== PROBLEM DETAILS ==
From the entries below, copy each line in which the word "polar" occurs.
++++ EXTRACTED MATERIAL ++++
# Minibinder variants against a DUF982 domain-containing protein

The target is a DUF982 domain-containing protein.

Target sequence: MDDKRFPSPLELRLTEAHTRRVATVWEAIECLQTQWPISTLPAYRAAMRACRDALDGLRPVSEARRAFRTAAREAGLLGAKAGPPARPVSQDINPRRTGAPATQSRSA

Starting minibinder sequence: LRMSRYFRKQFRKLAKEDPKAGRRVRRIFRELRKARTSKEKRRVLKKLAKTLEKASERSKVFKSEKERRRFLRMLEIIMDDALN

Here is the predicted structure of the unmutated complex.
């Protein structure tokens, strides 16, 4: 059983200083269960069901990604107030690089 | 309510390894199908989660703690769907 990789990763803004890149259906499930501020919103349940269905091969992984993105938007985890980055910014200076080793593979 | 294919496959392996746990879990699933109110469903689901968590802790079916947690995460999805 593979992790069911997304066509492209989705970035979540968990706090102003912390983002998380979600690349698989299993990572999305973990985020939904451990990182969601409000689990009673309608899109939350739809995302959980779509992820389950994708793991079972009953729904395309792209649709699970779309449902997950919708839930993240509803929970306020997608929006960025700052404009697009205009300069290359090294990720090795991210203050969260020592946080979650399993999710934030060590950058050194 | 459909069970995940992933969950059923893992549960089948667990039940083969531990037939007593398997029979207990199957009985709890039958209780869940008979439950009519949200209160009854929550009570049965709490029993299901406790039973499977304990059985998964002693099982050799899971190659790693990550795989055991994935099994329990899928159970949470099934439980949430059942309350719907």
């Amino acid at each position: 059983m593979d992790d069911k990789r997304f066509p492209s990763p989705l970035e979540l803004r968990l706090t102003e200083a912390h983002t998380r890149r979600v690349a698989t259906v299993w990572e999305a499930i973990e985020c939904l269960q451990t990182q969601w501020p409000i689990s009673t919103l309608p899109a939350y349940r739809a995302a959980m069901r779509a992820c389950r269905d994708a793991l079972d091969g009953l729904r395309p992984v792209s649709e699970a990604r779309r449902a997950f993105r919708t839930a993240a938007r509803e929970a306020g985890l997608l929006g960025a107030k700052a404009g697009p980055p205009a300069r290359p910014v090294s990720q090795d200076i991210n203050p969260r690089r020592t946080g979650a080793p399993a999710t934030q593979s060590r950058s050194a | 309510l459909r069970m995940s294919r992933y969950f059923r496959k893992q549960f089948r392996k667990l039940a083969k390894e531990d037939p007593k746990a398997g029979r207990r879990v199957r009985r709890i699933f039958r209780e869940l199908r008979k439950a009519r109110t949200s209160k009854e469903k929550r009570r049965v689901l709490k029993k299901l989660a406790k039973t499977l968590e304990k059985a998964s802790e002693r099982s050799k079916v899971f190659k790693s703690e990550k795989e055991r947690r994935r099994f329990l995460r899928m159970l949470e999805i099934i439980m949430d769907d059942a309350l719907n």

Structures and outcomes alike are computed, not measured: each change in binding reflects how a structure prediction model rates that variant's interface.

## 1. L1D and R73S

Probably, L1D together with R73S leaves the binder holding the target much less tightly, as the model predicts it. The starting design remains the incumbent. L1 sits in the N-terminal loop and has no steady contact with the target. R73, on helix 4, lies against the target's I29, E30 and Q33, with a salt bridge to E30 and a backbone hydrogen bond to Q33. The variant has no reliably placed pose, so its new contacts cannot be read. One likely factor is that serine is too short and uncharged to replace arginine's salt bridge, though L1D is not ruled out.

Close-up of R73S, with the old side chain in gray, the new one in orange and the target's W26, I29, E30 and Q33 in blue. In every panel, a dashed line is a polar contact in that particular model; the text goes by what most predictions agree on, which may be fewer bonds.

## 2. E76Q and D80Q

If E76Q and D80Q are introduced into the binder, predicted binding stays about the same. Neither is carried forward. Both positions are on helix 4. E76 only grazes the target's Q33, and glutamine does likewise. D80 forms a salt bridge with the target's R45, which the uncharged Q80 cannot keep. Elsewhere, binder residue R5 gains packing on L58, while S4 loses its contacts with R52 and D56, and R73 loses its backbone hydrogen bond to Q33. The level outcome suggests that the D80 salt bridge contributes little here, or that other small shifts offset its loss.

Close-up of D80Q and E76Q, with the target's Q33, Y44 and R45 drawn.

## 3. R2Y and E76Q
++++
++++ EXTRACTED MATERIAL ++++
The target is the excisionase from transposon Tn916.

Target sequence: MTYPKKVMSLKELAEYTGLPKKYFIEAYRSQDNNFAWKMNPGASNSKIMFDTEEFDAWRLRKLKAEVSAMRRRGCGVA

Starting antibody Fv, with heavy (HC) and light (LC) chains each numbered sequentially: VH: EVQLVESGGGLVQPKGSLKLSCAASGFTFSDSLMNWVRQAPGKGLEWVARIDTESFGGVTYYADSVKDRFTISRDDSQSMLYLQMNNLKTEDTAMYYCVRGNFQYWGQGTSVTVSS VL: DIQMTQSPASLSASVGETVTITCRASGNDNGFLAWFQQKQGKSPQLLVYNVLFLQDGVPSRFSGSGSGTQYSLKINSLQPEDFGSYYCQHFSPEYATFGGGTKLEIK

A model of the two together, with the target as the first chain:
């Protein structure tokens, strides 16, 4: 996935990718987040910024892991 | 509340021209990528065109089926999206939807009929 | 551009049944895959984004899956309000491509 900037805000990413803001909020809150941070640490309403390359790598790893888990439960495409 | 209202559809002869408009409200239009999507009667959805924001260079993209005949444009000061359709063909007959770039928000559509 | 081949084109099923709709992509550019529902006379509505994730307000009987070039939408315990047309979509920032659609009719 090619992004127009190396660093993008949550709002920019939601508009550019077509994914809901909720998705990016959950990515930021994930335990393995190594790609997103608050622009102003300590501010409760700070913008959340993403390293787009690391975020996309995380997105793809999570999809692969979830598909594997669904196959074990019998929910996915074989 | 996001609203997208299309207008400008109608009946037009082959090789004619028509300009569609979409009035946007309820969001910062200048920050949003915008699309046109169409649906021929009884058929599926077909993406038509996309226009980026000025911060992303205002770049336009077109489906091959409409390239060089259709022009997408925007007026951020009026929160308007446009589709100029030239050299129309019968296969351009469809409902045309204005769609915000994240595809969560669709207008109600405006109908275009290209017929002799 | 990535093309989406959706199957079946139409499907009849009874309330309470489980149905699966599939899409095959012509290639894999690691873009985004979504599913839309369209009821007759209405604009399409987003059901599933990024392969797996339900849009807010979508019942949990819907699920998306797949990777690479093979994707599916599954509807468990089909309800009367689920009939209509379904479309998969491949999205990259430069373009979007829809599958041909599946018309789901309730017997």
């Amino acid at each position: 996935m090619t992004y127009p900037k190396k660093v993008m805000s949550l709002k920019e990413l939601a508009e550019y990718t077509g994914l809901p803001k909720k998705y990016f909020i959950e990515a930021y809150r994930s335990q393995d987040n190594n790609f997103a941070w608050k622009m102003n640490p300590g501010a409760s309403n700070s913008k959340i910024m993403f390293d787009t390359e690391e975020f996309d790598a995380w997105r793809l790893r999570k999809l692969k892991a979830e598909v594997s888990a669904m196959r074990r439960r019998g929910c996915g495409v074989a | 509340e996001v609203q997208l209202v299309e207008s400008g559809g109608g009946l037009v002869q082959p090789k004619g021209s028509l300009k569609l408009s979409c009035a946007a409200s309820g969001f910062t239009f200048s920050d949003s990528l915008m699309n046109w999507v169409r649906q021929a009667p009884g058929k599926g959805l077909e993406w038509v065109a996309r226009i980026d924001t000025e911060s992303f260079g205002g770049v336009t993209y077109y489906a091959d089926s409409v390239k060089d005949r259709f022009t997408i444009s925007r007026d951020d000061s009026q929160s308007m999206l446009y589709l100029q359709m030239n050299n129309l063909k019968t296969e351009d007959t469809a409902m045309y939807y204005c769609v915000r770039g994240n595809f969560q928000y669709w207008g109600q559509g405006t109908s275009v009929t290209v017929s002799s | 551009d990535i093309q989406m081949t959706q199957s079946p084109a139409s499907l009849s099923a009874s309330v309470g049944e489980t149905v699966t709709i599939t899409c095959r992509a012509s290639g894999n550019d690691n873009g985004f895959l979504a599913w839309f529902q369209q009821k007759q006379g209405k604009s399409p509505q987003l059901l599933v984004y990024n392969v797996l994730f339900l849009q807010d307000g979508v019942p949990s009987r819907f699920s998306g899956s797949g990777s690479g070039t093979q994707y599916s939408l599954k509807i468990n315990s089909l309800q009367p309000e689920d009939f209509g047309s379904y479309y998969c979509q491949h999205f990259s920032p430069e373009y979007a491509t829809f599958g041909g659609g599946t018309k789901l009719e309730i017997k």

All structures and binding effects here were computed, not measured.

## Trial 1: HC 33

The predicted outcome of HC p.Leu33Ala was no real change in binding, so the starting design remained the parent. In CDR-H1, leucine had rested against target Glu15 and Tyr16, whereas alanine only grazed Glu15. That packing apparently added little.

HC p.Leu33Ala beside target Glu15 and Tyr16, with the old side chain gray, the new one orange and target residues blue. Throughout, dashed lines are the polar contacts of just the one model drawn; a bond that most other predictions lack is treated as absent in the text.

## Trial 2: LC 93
++++
++++ EXTRACTED MATERIAL ++++
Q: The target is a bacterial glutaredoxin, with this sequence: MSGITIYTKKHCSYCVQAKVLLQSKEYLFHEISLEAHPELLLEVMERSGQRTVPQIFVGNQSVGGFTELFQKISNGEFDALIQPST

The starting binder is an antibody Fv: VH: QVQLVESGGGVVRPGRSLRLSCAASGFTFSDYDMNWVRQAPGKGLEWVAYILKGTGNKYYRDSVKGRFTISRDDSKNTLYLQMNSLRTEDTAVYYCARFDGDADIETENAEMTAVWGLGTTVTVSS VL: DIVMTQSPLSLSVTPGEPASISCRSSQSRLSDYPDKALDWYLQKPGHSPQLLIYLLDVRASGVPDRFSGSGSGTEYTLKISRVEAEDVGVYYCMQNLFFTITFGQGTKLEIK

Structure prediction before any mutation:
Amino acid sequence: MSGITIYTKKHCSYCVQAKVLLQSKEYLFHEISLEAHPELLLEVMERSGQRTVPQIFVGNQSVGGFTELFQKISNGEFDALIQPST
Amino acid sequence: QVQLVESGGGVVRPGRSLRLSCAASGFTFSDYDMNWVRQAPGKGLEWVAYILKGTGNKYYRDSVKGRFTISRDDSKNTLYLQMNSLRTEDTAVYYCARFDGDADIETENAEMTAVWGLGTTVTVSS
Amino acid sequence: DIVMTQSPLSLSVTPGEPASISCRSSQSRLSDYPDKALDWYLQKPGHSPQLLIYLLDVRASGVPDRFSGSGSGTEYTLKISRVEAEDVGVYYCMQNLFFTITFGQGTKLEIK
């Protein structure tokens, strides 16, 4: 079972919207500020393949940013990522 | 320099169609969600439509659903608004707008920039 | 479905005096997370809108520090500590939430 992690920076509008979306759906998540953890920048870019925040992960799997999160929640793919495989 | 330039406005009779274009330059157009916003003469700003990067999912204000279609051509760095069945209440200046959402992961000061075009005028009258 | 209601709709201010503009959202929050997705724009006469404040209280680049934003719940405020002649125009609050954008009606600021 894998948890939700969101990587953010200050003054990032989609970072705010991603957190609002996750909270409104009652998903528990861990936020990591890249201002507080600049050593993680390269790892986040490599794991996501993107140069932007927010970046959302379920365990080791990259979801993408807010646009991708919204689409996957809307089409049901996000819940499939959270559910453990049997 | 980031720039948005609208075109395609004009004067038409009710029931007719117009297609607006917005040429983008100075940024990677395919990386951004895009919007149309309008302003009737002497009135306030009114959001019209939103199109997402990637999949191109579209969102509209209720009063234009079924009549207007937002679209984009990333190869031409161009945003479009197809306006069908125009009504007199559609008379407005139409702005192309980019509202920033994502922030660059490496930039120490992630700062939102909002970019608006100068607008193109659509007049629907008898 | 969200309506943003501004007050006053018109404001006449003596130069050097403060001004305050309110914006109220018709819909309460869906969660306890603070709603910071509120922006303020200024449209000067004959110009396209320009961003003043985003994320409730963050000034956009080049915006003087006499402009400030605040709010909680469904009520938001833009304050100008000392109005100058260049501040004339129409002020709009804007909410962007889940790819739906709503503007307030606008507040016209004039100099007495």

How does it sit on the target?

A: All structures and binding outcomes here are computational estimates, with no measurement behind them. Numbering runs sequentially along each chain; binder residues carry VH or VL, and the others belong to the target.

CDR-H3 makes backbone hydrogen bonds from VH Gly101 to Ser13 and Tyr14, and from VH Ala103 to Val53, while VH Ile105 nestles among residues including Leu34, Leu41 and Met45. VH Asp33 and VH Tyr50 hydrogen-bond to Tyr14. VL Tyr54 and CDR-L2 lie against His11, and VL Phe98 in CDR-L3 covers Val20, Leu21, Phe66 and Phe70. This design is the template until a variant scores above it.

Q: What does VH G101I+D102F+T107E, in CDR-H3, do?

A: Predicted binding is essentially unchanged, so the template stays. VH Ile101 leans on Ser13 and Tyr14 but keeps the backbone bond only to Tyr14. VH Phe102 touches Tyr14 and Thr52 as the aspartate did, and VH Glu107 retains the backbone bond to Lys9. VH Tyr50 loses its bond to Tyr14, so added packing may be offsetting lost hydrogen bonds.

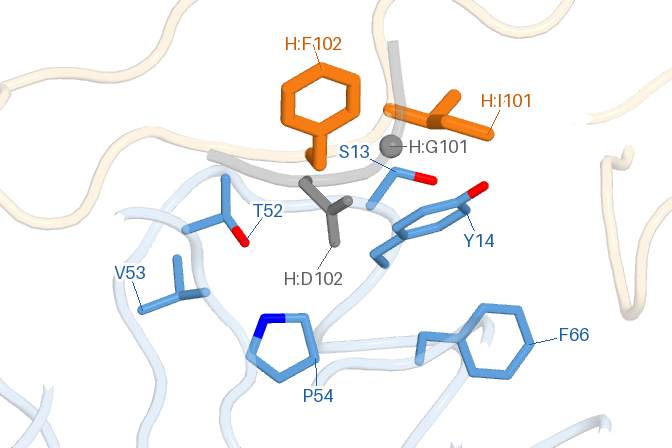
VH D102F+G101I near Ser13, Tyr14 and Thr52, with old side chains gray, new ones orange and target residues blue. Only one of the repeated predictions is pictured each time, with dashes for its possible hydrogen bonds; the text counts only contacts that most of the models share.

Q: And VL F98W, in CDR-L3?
++++
== WRITTEN SOLUTION ==
Close-up of R73S, with the old side chain in gray, the new one in orange and the target's W26, I29, E30 and Q33 in blue. In every panel, a dashed line is a polar contact in that particular model; the text goes by what most predictions agree on, which may be fewer bonds.
HC p.Leu33Ala beside target Glu15 and Tyr16, with the old side chain gray, the new one orange and target residues blue. Throughout, dashed lines are the polar contacts of just the one model drawn; a bond that most other predictions lack is treated as absent in the text.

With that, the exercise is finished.